WORK TASK - The data is to be repeated exactly, with the images removed.

* * * * * * * * *

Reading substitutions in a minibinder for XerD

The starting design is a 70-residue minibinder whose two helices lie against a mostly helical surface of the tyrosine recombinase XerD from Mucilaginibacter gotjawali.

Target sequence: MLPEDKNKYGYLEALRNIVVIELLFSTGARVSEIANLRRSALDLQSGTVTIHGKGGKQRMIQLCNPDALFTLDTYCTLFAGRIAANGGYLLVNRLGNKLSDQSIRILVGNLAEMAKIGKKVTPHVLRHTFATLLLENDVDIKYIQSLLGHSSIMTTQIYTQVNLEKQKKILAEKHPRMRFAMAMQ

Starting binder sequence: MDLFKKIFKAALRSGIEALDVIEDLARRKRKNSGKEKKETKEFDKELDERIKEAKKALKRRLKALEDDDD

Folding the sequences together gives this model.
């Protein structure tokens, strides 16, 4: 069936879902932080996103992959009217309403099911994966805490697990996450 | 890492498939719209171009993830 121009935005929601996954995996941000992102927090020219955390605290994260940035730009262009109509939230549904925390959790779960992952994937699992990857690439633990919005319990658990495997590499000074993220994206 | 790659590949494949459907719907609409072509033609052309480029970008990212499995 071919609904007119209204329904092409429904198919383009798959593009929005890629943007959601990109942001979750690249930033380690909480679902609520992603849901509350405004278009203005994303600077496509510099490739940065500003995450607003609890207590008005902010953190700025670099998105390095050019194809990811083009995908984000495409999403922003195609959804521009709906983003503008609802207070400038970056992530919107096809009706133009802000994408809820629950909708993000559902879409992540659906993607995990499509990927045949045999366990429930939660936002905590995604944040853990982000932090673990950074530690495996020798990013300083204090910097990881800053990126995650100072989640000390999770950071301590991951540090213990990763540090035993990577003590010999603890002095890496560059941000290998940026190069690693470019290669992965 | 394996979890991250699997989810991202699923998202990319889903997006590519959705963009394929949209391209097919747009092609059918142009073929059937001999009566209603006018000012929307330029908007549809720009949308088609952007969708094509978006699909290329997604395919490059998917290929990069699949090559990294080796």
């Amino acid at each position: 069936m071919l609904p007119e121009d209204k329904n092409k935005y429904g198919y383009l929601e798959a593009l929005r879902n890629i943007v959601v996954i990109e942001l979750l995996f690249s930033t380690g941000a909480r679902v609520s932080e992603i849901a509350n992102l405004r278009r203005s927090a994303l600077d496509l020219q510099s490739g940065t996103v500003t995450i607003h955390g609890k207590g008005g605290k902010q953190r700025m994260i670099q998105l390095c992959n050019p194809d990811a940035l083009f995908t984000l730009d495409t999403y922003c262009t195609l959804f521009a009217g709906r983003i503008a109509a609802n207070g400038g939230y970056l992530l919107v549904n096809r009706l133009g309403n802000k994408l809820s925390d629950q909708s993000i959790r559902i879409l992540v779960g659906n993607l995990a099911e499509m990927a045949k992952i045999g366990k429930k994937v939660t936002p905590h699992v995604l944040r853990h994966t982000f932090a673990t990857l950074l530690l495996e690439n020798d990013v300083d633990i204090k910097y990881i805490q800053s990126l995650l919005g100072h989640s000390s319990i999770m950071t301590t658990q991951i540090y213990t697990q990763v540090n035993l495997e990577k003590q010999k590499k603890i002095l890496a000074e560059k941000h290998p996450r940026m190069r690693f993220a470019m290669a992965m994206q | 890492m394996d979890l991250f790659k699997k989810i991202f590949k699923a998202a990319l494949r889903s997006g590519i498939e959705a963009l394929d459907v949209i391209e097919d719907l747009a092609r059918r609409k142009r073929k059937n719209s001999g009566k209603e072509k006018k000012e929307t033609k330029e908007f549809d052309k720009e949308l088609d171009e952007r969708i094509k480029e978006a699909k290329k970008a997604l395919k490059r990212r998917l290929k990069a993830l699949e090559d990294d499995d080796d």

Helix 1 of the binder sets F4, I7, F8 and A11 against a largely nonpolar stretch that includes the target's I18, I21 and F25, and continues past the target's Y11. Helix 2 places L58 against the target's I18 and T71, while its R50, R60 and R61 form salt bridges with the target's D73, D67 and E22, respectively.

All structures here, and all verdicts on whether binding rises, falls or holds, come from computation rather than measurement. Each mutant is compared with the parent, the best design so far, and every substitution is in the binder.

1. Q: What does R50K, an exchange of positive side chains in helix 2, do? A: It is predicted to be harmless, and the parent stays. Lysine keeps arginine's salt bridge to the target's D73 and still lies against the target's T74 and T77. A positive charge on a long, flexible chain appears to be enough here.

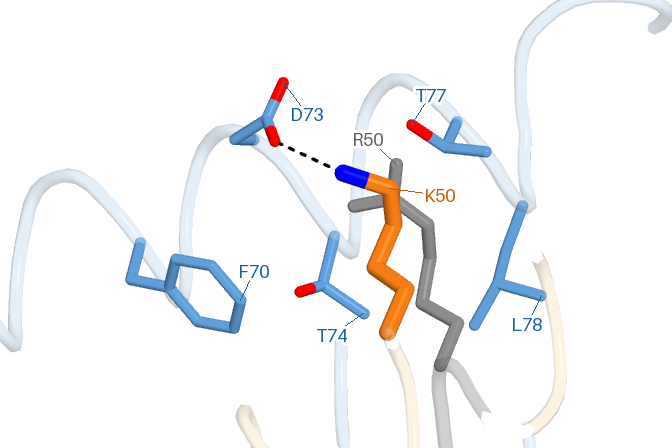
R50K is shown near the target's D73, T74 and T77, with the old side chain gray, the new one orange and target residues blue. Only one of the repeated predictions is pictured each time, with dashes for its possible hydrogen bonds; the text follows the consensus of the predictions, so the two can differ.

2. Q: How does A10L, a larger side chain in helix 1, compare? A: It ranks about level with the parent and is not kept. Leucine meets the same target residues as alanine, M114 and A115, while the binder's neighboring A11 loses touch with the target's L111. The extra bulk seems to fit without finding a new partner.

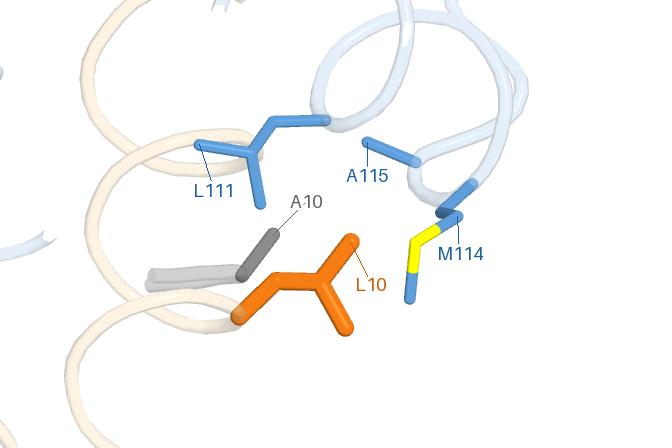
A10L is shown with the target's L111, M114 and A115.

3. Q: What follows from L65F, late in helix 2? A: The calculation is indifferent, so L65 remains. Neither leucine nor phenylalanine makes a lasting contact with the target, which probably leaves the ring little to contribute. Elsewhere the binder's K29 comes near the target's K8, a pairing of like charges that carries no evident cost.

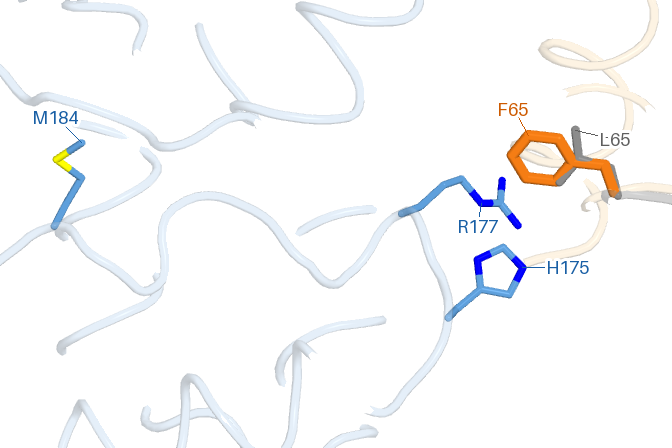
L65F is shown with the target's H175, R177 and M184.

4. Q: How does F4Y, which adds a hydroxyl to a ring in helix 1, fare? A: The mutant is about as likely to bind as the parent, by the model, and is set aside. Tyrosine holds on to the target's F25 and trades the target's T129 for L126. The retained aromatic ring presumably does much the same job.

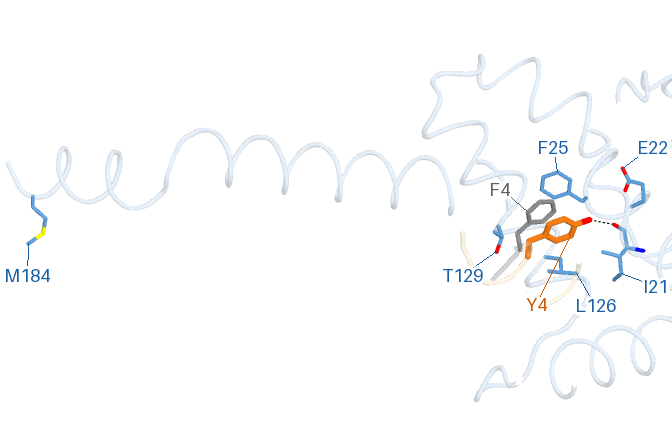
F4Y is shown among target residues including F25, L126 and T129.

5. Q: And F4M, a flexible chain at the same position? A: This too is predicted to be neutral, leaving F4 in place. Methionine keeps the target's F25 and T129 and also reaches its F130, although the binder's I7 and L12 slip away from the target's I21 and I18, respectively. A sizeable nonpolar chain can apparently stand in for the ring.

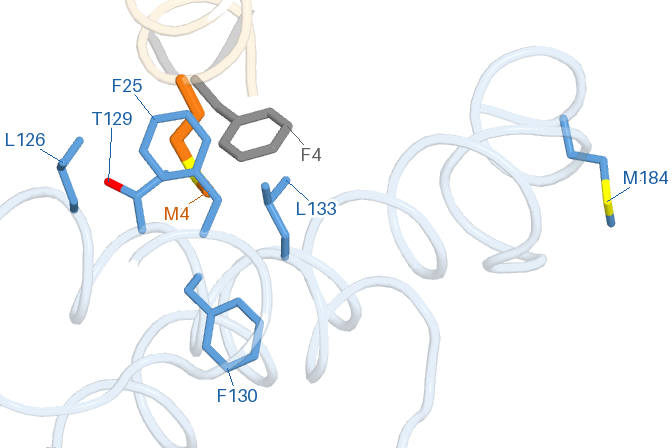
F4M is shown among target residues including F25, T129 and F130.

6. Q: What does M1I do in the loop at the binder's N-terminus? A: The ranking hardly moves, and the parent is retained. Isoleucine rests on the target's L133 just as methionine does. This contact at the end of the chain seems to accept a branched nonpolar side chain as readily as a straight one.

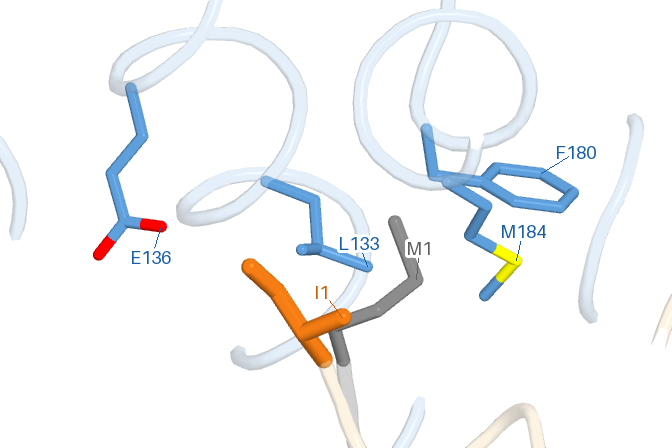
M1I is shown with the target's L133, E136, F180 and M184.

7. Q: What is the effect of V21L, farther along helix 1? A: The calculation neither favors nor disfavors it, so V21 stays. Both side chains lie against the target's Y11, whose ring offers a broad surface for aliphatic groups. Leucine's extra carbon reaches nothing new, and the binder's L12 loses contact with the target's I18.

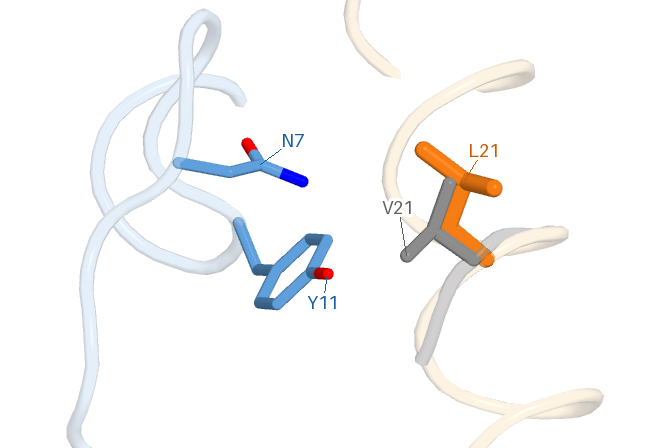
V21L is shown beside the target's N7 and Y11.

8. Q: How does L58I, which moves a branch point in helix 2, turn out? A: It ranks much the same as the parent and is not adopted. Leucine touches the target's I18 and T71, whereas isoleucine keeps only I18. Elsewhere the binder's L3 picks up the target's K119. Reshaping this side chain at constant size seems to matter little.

* * * * * * * * *

TASK OUTPUT -
Reading substitutions in a minibinder for XerD

The starting design is a 70-residue minibinder whose two helices lie against a mostly helical surface of the tyrosine recombinase XerD from Mucilaginibacter gotjawali.

Target sequence: MLPEDKNKYGYLEALRNIVVIELLFSTGARVSEIANLRRSALDLQSGTVTIHGKGGKQRMIQLCNPDALFTLDTYCTLFAGRIAANGGYLLVNRLGNKLSDQSIRILVGNLAEMAKIGKKVTPHVLRHTFATLLLENDVDIKYIQSLLGHSSIMTTQIYTQVNLEKQKKILAEKHPRMRFAMAMQ

Starting binder sequence: MDLFKKIFKAALRSGIEALDVIEDLARRKRKNSGKEKKETKEFDKELDERIKEAKKALKRRLKALEDDDD

Folding the sequences together gives this model.
């Protein structure tokens, strides 16, 4: 069936879902932080996103992959009217309403099911994966805490697990996450 | 890492498939719209171009993830 121009935005929601996954995996941000992102927090020219955390605290994260940035730009262009109509939230549904925390959790779960992952994937699992990857690439633990919005319990658990495997590499000074993220994206 | 790659590949494949459907719907609409072509033609052309480029970008990212499995 071919609904007119209204329904092409429904198919383009798959593009929005890629943007959601990109942001979750690249930033380690909480679902609520992603849901509350405004278009203005994303600077496509510099490739940065500003995450607003609890207590008005902010953190700025670099998105390095050019194809990811083009995908984000495409999403922003195609959804521009709906983003503008609802207070400038970056992530919107096809009706133009802000994408809820629950909708993000559902879409992540659906993607995990499509990927045949045999366990429930939660936002905590995604944040853990982000932090673990950074530690495996020798990013300083204090910097990881800053990126995650100072989640000390999770950071301590991951540090213990990763540090035993990577003590010999603890002095890496560059941000290998940026190069690693470019290669992965 | 394996979890991250699997989810991202699923998202990319889903997006590519959705963009394929949209391209097919747009092609059918142009073929059937001999009566209603006018000012929307330029908007549809720009949308088609952007969708094509978006699909290329997604395919490059998917290929990069699949090559990294080796």
């Amino acid at each position: 069936m071919l609904p007119e121009d209204k329904n092409k935005y429904g198919y383009l929601e798959a593009l929005r879902n890629i943007v959601v996954i990109e942001l979750l995996f690249s930033t380690g941000a909480r679902v609520s932080e992603i849901a509350n992102l405004r278009r203005s927090a994303l600077d496509l020219q510099s490739g940065t996103v500003t995450i607003h955390g609890k207590g008005g605290k902010q953190r700025m994260i670099q998105l390095c992959n050019p194809d990811a940035l083009f995908t984000l730009d495409t999403y922003c262009t195609l959804f521009a009217g709906r983003i503008a109509a609802n207070g400038g939230y970056l992530l919107v549904n096809r009706l133009g309403n802000k994408l809820s925390d629950q909708s993000i959790r559902i879409l992540v779960g659906n993607l995990a099911e499509m990927a045949k992952i045999g366990k429930k994937v939660t936002p905590h699992v995604l944040r853990h994966t982000f932090a673990t990857l950074l530690l495996e690439n020798d990013v300083d633990i204090k910097y990881i805490q800053s990126l995650l919005g100072h989640s000390s319990i999770m950071t301590t658990q991951i540090y213990t697990q990763v540090n035993l495997e990577k003590q010999k590499k603890i002095l890496a000074e560059k941000h290998p996450r940026m190069r690693f993220a470019m290669a992965m994206q | 890492m394996d979890l991250f790659k699997k989810i991202f590949k699923a998202a990319l494949r889903s997006g590519i498939e959705a963009l394929d459907v949209i391209e097919d719907l747009a092609r059918r609409k142009r073929k059937n719209s001999g009566k209603e072509k006018k000012e929307t033609k330029e908007f549809d052309k720009e949308l088609d171009e952007r969708i094509k480029e978006a699909k290329k970008a997604l395919k490059r990212r998917l290929k990069a993830l699949e090559d990294d499995d080796d």

Helix 1 of the binder sets F4, I7, F8 and A11 against a largely nonpolar stretch that includes the target's I18, I21 and F25, and continues past the target's Y11. Helix 2 places L58 against the target's I18 and T71, while its R50, R60 and R61 form salt bridges with the target's D73, D67 and E22, respectively.

All structures here, and all verdicts on whether binding rises, falls or holds, come from computation rather than measurement. Each mutant is compared with the parent, the best design so far, and every substitution is in the binder.

1. Q: What does R50K, an exchange of positive side chains in helix 2, do? A: It is predicted to be harmless, and the parent stays. Lysine keeps arginine's salt bridge to the target's D73 and still lies against the target's T74 and T77. A positive charge on a long, flexible chain appears to be enough here.

R50K is shown near the target's D73, T74 and T77, with the old side chain gray, the new one orange and target residues blue. Only one of the repeated predictions is pictured each time, with dashes for its possible hydrogen bonds; the text follows the consensus of the predictions, so the two can differ.

2. Q: How does A10L, a larger side chain in helix 1, compare? A: It ranks about level with the parent and is not kept. Leucine meets the same target residues as alanine, M114 and A115, while the binder's neighboring A11 loses touch with the target's L111. The extra bulk seems to fit without finding a new partner.

A10L is shown with the target's L111, M114 and A115.

3. Q: What follows from L65F, late in helix 2? A: The calculation is indifferent, so L65 remains. Neither leucine nor phenylalanine makes a lasting contact with the target, which probably leaves the ring little to contribute. Elsewhere the binder's K29 comes near the target's K8, a pairing of like charges that carries no evident cost.

L65F is shown with the target's H175, R177 and M184.

4. Q: How does F4Y, which adds a hydroxyl to a ring in helix 1, fare? A: The mutant is about as likely to bind as the parent, by the model, and is set aside. Tyrosine holds on to the target's F25 and trades the target's T129 for L126. The retained aromatic ring presumably does much the same job.

F4Y is shown among target residues including F25, L126 and T129.

5. Q: And F4M, a flexible chain at the same position? A: This too is predicted to be neutral, leaving F4 in place. Methionine keeps the target's F25 and T129 and also reaches its F130, although the binder's I7 and L12 slip away from the target's I21 and I18, respectively. A sizeable nonpolar chain can apparently stand in for the ring.

F4M is shown among target residues including F25, T129 and F130.

6. Q: What does M1I do in the loop at the binder's N-terminus? A: The ranking hardly moves, and the parent is retained. Isoleucine rests on the target's L133 just as methionine does. This contact at the end of the chain seems to accept a branched nonpolar side chain as readily as a straight one.

M1I is shown with the target's L133, E136, F180 and M184.

7. Q: What is the effect of V21L, farther along helix 1? A: The calculation neither favors nor disfavors it, so V21 stays. Both side chains lie against the target's Y11, whose ring offers a broad surface for aliphatic groups. Leucine's extra carbon reaches nothing new, and the binder's L12 loses contact with the target's I18.

V21L is shown beside the target's N7 and Y11.

8. Q: How does L58I, which moves a branch point in helix 2, turn out? A: It ranks much the same as the parent and is not adopted. Leucine touches the target's I18 and T71, whereas isoleucine keeps only I18. Elsewhere the binder's L3 picks up the target's K119. Reshaping this side chain at constant size seems to matter little.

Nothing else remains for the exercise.